Global slowdown, trade deals threaten PH firms
The forging of new free trade deals and the return of some manufacturing operations to developed economies are among the new challenges confronting local exporters, according to an official of the World Bank Group.
“What we see are two major global trends. One is the fact that the global economy may be facing a slowdown because of a lot of things going around the world, including political uncertainties in the Middle East and Europe,” said Roberto Martin N. Galang, operations officer for Trade and Competitiveness at the World Bank.
However, the bigger trend, according to Galang, is the separation of growth and trade.
There was a time when trade grows in step with the general economy.
That relationship has changed, however, in recent times, with the share of trade in the Gross Domestic Product continuing to shrink.
This was said to be driven by moves of large economies like China and the United States to become less export dependent and instead rely more on local sources to fuel production.

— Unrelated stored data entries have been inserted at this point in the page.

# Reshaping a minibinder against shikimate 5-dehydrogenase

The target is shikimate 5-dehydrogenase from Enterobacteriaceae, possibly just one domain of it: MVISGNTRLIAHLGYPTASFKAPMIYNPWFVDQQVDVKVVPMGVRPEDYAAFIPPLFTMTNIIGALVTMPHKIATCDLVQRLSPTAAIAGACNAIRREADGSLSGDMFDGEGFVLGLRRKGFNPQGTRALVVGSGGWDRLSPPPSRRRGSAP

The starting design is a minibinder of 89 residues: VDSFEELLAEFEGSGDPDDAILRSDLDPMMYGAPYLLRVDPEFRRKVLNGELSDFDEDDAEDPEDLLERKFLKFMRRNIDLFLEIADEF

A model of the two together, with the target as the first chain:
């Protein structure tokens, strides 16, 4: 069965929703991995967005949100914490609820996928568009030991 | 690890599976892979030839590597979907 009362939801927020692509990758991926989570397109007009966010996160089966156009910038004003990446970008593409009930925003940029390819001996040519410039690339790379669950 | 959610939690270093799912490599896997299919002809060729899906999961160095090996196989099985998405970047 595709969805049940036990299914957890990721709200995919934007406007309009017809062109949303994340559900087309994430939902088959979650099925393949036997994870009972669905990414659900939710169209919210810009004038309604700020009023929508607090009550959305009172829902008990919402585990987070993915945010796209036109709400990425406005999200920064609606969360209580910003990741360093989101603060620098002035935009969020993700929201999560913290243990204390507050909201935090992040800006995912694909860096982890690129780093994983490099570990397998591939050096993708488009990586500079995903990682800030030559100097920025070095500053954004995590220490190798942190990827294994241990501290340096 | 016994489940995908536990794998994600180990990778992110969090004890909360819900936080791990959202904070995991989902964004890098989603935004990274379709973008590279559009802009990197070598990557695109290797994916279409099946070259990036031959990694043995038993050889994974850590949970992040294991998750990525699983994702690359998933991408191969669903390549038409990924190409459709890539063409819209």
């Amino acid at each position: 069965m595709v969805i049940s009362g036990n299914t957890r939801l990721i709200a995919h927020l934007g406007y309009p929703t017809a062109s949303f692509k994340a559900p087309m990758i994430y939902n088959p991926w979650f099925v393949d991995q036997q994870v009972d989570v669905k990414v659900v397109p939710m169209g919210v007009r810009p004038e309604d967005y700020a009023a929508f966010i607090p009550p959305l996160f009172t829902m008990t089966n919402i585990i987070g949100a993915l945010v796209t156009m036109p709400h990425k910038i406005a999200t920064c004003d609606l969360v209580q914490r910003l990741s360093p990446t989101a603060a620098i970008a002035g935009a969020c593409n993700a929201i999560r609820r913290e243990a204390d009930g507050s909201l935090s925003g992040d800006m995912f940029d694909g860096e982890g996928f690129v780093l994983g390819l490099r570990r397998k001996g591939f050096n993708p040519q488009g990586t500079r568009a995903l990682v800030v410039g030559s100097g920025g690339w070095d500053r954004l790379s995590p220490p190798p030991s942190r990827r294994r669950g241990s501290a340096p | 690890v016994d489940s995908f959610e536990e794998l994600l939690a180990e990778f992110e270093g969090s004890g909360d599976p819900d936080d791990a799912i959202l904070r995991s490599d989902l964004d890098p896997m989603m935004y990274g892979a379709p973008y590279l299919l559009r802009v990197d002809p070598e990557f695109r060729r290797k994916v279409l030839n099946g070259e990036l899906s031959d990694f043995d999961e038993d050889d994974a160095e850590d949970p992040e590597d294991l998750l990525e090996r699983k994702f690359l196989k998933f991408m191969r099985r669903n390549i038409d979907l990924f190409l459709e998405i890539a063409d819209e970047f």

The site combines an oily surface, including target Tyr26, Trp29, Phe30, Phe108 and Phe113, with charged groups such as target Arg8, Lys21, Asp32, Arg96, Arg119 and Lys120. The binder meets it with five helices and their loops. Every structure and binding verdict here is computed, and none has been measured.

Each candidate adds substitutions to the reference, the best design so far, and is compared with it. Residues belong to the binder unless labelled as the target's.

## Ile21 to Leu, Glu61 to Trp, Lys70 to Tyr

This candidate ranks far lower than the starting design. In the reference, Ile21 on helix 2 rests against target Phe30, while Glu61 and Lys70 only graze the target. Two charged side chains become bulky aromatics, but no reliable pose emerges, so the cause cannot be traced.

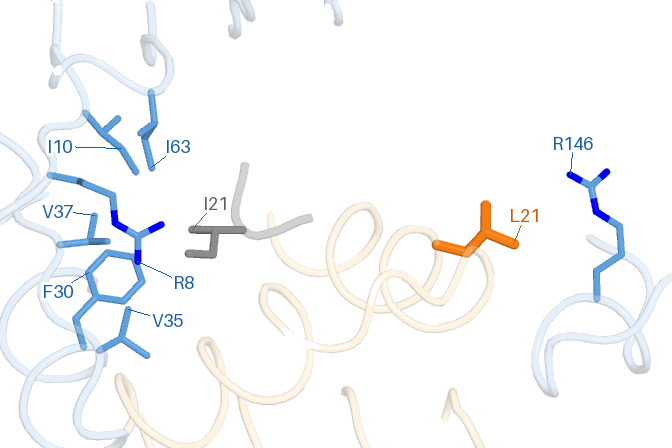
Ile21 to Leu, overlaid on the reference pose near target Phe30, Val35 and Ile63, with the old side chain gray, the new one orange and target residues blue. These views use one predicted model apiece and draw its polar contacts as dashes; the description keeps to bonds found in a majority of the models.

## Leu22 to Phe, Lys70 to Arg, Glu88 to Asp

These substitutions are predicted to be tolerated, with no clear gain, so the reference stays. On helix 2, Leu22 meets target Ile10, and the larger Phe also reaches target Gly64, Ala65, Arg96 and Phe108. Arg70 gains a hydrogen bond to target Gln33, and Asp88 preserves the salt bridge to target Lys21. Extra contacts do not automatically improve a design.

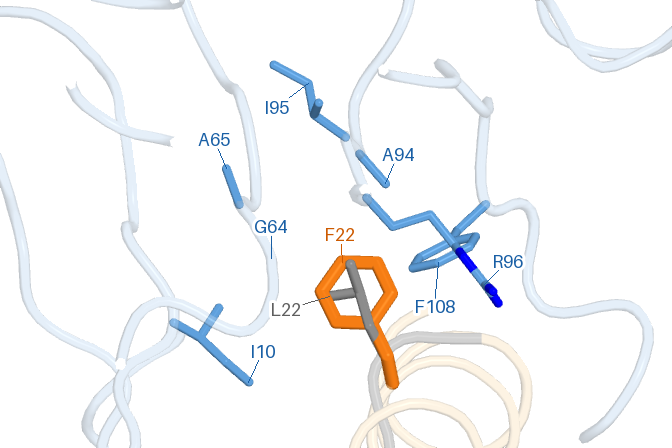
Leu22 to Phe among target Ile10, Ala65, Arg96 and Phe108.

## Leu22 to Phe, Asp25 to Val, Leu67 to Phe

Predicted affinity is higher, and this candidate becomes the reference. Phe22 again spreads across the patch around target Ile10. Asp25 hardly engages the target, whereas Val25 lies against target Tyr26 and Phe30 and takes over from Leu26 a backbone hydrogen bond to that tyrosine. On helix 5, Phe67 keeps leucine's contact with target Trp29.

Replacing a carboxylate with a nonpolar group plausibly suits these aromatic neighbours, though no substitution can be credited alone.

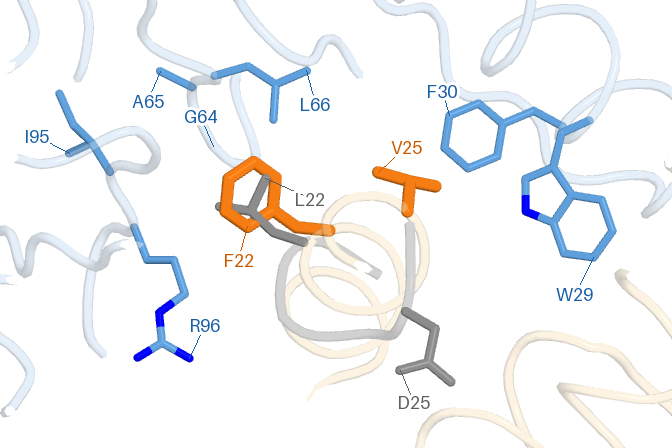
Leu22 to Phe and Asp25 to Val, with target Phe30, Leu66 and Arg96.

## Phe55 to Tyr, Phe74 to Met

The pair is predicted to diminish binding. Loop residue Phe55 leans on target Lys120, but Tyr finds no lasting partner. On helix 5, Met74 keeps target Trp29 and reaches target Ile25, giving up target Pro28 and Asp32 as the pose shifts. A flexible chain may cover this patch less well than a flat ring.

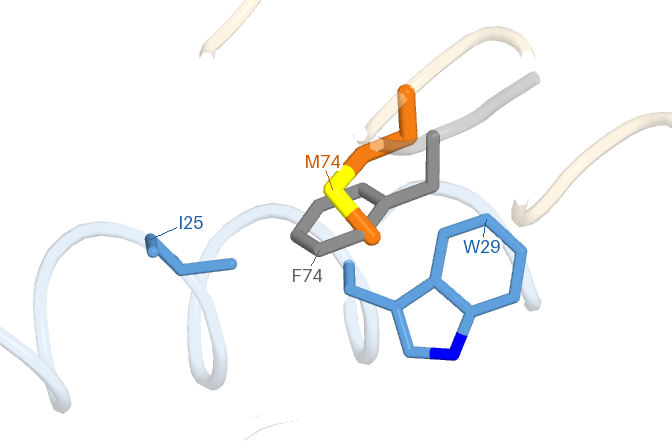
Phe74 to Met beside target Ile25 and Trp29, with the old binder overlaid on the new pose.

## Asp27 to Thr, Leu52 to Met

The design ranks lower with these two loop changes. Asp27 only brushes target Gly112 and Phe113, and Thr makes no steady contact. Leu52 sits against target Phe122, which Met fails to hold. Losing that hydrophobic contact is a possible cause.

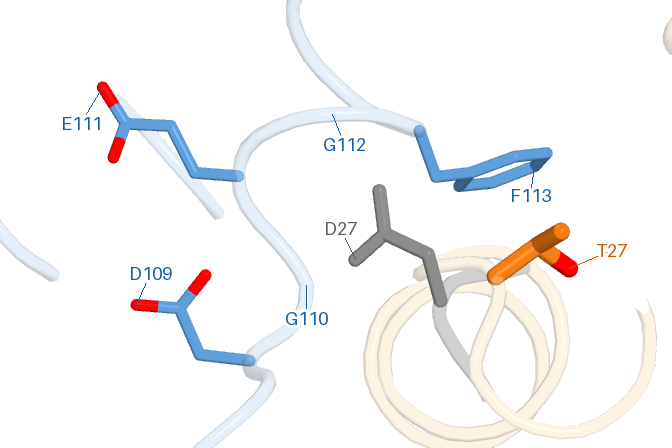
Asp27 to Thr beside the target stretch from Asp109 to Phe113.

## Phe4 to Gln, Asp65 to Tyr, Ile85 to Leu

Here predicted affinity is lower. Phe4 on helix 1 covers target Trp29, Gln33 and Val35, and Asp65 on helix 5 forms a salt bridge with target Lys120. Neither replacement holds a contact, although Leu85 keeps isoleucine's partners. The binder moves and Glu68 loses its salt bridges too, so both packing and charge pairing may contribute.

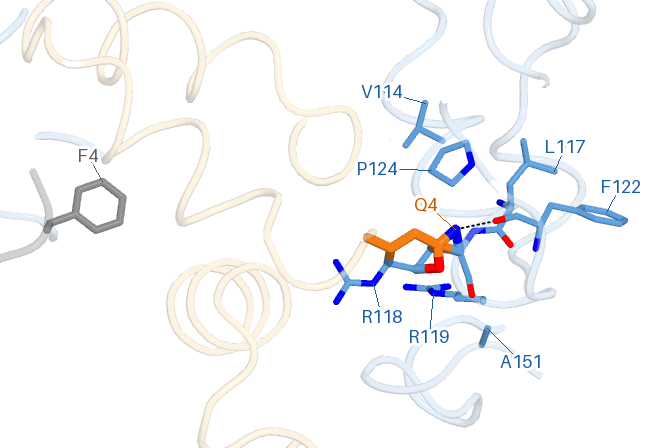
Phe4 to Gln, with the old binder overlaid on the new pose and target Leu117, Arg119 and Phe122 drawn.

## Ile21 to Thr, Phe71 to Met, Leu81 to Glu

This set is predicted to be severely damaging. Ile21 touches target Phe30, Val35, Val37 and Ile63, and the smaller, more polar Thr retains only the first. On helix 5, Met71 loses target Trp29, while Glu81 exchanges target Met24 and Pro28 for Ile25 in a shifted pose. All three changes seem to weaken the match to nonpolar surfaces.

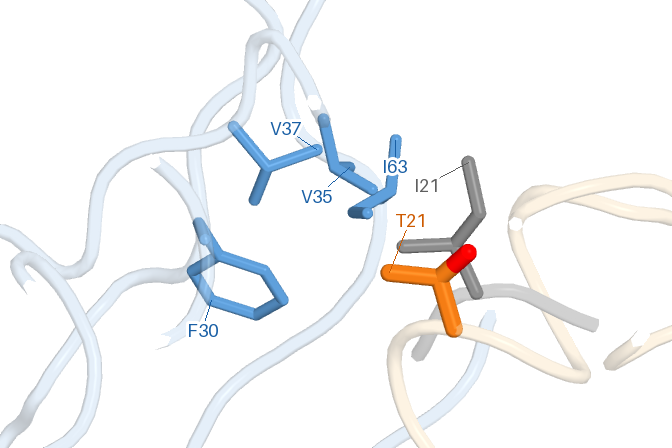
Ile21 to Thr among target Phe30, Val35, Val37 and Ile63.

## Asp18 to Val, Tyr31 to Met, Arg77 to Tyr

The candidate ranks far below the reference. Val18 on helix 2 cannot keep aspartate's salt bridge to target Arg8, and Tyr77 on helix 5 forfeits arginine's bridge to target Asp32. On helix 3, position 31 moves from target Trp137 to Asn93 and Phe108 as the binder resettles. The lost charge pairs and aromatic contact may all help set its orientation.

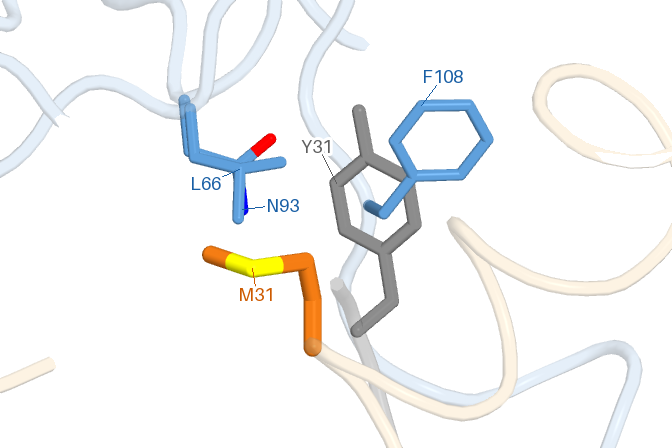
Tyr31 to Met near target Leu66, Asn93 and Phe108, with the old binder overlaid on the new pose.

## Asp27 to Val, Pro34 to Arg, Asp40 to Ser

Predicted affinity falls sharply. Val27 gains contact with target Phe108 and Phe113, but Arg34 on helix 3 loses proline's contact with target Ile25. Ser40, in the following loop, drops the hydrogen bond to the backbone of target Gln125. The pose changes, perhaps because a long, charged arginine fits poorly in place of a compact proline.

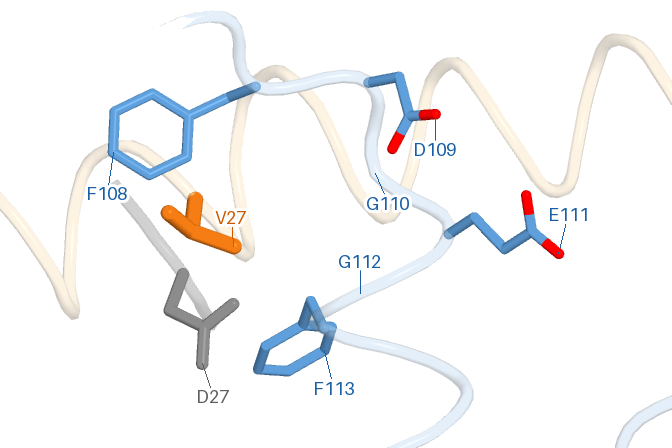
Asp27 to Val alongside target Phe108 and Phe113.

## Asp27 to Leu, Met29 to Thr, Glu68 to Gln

“We’re seeing a lot of manufacturing going back to the developed world, and that’s why you have the US manufacturing industry booming because you have the technologies like the 3D printer, which allow more manufacturing to be done in-house. And you have companies that want to shorten the manufacturing process (by keeping facilities closer to home) so they can serve their fickle consumers faster,” Galang explained on the sidelines of the National Exporters Congress held Thursday.
Given these new developments, Galang stressed the need for local exporters to be nearer the key markets they serve by setting up bases and manufacturing capabilities that will cut the lead time for orders and deliveries.
Also critical is government support to beef up the local enterprises’ capabilities and competitiveness in a global market.
Galang noted that SMEs, in particular, can provide that needed growth in trade as they can serve both local and global markets.
However, SMEs will need easier access to financing, innovations and new markets.
According to Galang, the Philippines has a number of programs for SMEs but these are being coursed via different government agencies such as the Department of Trade and Industry and Department of Science and Technology.
The World Bank, Galang said, hoped to put in place an integrated support system that can can push the SME agenda.
The idea is to have a one-stop shop for SMEs, whose base can be the Go Negosyo centers that are being put up across the country.